БЕСЕДА И СОБЕСЕДНИКИ

   «Сэр, мы всласть поговорили».
Джонсон


   «Мы должны нести ответственность как за всякое бессмысленное слово, так и за всякое бессмысленное молчание».
Франклин

   Не может быть более прекрасного устремления, чем блистать в разговорах, быть любезным, веселым, находчивым, понятным и приятным собеседником, располагать фактом, мыслью или примером к любой теме, и не только весело проводить время в кругу друзей, но еще и принимать участие, неизменно сидя, в том громадном международном конгрессе, где прежде всего обличается общественное зло, исправляются общественные заблуждения и общественное мнение формируется изо дня в день по направлению к идеалу. До решения парламента не принимаются никакие меры, но они давно подготовлены большим жюри собеседников; все написанные книги созданы в значительной мере с их помощью. Литература в многообразии ее жанров представляет собой не что иное, как тень хорошего разговора, но подражание весьма уступает оригиналу в жизненности, свободе и яркости. В разговоре всегда двое, они обмениваются мнениями, сравнивают переживания, согласуют выводы. Разговор текуч, гипотетичен, постоянно находится «в поиске и движении», а написанные слова остаются застывшими, становятся идолами даже для автора, обретают тупой догматизм и сохраняют мух явных ошибок в янтаре истины. Последнее и самое важное: в то время как литература, сдерживаемая дерюжным кляпом, способна иметь дело лишь с частицей человеческой жизни, разговор идет свободно, и в нем можно называть вещи своими именами.
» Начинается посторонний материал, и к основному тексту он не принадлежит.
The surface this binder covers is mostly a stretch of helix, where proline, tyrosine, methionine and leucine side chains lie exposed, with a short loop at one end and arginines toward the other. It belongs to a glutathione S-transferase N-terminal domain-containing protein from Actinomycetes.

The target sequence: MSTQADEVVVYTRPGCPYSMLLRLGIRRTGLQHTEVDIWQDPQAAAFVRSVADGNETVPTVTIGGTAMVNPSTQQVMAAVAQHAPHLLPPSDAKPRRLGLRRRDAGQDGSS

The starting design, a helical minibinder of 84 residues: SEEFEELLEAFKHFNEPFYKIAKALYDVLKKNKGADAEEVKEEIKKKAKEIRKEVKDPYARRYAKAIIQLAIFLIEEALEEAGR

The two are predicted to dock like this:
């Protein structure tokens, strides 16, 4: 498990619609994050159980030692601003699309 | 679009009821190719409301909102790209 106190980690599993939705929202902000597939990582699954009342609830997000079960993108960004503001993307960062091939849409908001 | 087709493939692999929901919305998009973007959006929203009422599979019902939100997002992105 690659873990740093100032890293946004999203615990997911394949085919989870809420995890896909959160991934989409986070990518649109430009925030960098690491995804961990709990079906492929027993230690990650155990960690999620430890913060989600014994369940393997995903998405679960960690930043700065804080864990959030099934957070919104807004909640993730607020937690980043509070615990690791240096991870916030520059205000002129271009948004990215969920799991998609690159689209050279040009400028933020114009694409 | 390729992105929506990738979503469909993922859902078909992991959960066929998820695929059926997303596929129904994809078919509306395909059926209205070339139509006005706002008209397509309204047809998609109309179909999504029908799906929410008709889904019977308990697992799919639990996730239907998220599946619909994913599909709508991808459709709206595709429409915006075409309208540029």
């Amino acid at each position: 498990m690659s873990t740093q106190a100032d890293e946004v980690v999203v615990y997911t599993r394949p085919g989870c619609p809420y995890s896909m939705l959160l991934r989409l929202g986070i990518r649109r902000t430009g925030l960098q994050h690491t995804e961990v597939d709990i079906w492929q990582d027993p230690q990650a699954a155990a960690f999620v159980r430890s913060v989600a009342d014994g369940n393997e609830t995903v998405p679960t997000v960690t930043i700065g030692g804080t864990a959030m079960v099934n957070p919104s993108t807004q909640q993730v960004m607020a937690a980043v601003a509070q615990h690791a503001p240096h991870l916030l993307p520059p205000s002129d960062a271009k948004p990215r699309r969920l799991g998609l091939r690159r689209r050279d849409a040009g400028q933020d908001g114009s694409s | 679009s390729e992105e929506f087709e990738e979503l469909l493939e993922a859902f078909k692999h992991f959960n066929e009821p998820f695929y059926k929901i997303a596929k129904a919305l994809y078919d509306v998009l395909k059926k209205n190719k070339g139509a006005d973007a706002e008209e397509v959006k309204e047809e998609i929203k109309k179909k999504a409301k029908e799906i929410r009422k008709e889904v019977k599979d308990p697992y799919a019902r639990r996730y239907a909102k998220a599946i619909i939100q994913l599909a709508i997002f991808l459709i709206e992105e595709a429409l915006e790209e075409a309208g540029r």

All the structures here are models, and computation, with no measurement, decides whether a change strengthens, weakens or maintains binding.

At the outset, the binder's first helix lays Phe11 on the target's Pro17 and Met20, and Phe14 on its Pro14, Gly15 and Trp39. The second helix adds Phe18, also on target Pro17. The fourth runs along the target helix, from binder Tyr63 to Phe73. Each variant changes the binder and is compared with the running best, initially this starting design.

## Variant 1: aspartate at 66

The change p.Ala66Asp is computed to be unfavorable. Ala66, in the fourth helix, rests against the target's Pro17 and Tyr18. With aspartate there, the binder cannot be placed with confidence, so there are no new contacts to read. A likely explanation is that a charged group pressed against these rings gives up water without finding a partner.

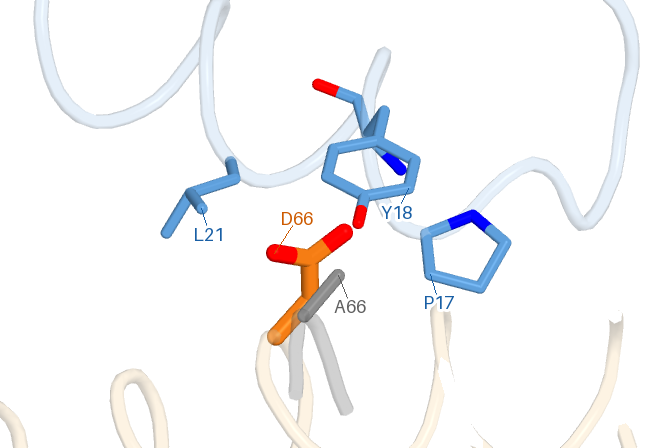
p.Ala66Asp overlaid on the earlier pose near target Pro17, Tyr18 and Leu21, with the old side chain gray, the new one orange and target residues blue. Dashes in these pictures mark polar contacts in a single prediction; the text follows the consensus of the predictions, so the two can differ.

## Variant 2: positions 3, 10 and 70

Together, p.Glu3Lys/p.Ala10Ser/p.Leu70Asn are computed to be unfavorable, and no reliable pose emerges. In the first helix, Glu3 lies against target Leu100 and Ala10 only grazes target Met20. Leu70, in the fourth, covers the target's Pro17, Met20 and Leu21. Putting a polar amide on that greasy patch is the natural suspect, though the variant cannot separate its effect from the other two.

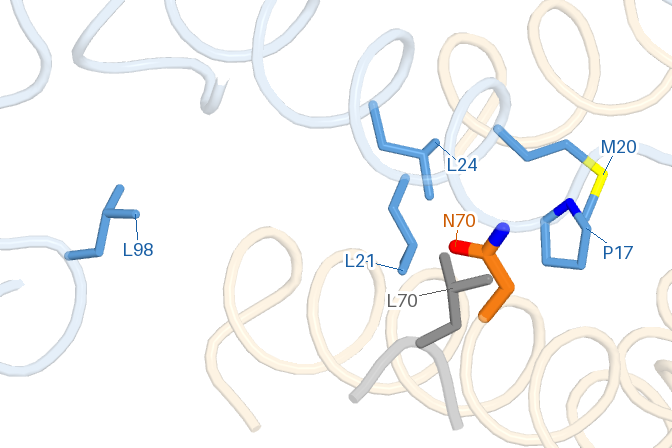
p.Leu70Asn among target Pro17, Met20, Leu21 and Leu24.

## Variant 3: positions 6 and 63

В разговоре нет леденящих ограничений кафедры проповедника. Разговор никак не может стать только эстетическим или классическим в отличие от литературы. В него вмешивается жест, напыщенный вздор тонет в смехе, и речь выходит из современной колеи на просторы природы, веселой и веселящей, как школьники после уроков. И только в разговоре мы можем познать свое время и себя. Словом, говорить — первый долг человека, главное его занятие в этом мире, и разговор, представляющий собой гармоничную речь двух или более людей, приносит гораздо больше удовольствия. Он ничего не стоит в денежном выражении, представляет собой сплошной доход: он завершает наше образование, основывает и питает нашу дружбу и может доставлять радость в любом возрасте и почти в любом состоянии здоровья.
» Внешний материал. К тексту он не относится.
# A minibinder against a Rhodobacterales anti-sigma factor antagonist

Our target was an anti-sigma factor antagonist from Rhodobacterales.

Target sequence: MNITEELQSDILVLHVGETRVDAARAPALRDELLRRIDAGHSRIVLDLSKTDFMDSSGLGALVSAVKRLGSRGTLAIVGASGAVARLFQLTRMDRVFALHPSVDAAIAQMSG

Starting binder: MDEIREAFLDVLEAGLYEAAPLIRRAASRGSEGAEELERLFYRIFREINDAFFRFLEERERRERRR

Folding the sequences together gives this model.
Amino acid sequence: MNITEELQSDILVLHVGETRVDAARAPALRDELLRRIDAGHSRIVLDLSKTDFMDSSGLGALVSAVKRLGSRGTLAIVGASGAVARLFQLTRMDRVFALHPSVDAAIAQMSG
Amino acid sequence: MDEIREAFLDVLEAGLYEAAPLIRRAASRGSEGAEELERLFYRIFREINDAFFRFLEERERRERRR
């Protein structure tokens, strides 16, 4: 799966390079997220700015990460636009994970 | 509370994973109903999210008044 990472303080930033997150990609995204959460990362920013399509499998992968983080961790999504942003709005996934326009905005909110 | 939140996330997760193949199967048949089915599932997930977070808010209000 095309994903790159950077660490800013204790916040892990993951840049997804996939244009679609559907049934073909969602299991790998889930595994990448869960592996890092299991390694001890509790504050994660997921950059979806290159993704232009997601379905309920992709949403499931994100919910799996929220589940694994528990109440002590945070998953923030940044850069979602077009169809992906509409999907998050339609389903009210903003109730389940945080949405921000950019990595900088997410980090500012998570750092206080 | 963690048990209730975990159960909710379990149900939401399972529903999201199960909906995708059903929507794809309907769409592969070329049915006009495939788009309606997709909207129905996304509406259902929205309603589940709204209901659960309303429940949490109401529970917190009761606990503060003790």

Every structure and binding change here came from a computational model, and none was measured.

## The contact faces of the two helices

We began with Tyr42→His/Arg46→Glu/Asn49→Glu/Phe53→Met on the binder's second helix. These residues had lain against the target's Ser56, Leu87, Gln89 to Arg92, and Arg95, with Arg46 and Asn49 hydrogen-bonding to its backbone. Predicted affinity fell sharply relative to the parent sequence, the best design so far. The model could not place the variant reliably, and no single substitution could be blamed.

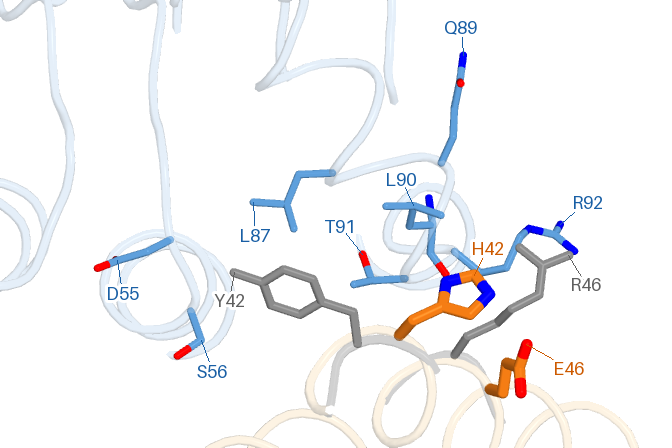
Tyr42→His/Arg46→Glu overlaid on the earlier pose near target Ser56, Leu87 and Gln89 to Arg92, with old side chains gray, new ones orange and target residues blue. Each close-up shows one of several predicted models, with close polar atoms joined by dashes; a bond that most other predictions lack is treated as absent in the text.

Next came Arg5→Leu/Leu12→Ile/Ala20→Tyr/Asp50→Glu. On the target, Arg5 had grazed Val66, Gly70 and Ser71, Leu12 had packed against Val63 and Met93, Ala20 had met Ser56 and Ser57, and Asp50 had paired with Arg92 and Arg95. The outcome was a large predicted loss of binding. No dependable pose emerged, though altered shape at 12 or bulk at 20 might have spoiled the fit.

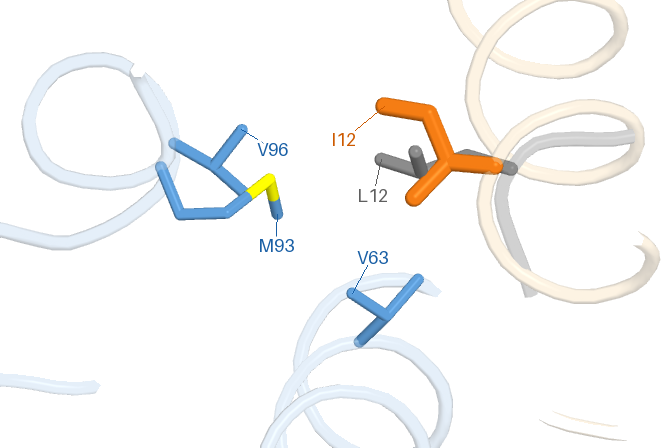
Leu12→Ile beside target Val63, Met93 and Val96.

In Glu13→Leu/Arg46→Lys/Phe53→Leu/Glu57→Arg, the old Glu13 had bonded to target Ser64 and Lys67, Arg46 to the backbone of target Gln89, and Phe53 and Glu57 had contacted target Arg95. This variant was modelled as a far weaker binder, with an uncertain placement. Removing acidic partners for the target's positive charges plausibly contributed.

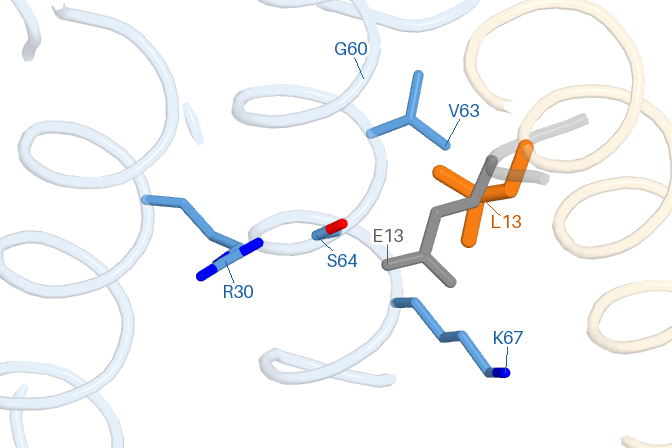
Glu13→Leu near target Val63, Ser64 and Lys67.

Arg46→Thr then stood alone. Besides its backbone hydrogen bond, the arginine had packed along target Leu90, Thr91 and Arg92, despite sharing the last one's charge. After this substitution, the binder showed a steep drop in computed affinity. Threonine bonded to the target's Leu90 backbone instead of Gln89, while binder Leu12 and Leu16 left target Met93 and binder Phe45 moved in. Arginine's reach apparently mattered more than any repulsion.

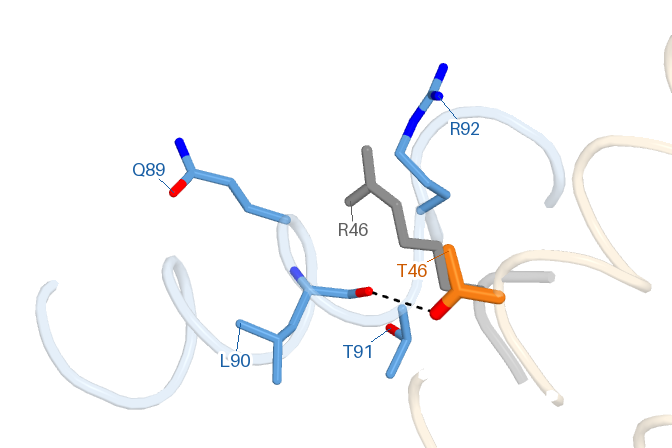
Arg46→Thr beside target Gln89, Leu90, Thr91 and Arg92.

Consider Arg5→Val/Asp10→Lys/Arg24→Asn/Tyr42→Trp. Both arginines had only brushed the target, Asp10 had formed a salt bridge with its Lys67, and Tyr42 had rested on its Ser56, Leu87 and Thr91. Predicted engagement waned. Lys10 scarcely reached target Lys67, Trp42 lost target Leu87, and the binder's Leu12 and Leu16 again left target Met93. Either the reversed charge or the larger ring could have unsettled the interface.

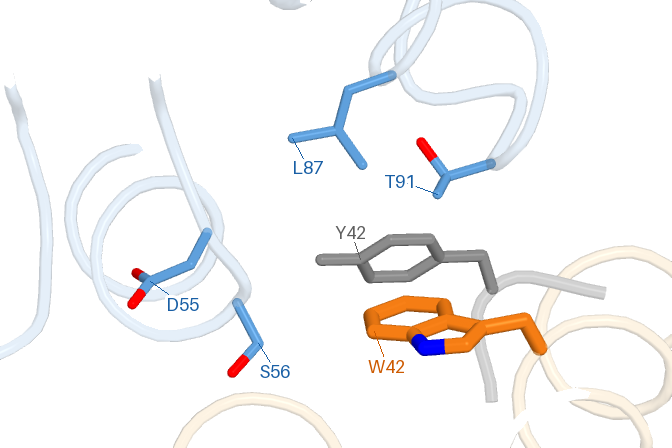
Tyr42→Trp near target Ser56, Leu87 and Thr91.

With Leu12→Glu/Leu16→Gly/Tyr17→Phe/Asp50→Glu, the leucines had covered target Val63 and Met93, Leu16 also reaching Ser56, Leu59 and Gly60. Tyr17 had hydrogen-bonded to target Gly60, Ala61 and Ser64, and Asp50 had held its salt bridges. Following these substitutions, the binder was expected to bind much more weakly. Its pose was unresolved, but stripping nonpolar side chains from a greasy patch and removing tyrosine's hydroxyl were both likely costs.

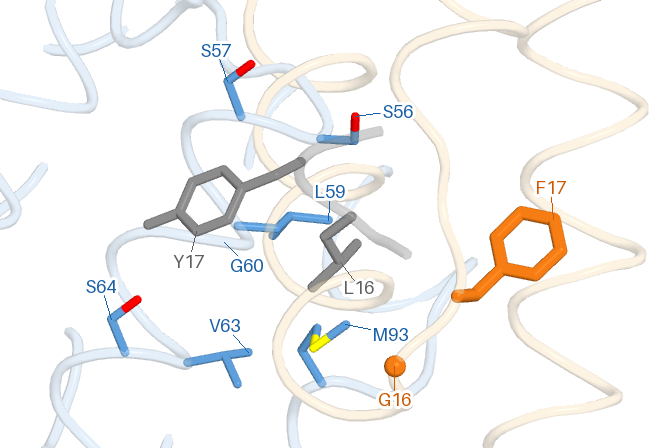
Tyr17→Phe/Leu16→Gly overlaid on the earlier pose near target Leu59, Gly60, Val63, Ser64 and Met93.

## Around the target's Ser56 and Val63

   Острота жизни представляет собой битву, самые дружественные отношения тоже своего рода соперничество, и если мы не отказываемся от всего ценного в нашей жизни, то должны смотреть кому-то в лицо, в глаза и противиться поражению хоть во вражде, хоть в любви. Достойных удовольствий мы достигаем силой мышц, характера или ума. Мужчины и женщины соперничают друг с другом в количестве любовных побед, будто противостоящие друг другу гипнотизеры; резвые и ловкие самоутверждаются в спорте; малоподвижные усаживаются за шахматы или за разговор. Все вялые, тихие удовольствия одинаково обособлены и эгоистичны; и всякая прочная связь между людьми основывается на элементе соперничества или укрепляется им. А отношения, в которых нет деловой основы, несомненно, являются бескорыстной дружбой; и поэтому я полагаю, что хороший разговор чаще всего возникает среди друзей. Только в разговоре друзья могут померяться силами, порадоваться дружелюбным аргументам, что является показателем отношений и украшением жизни.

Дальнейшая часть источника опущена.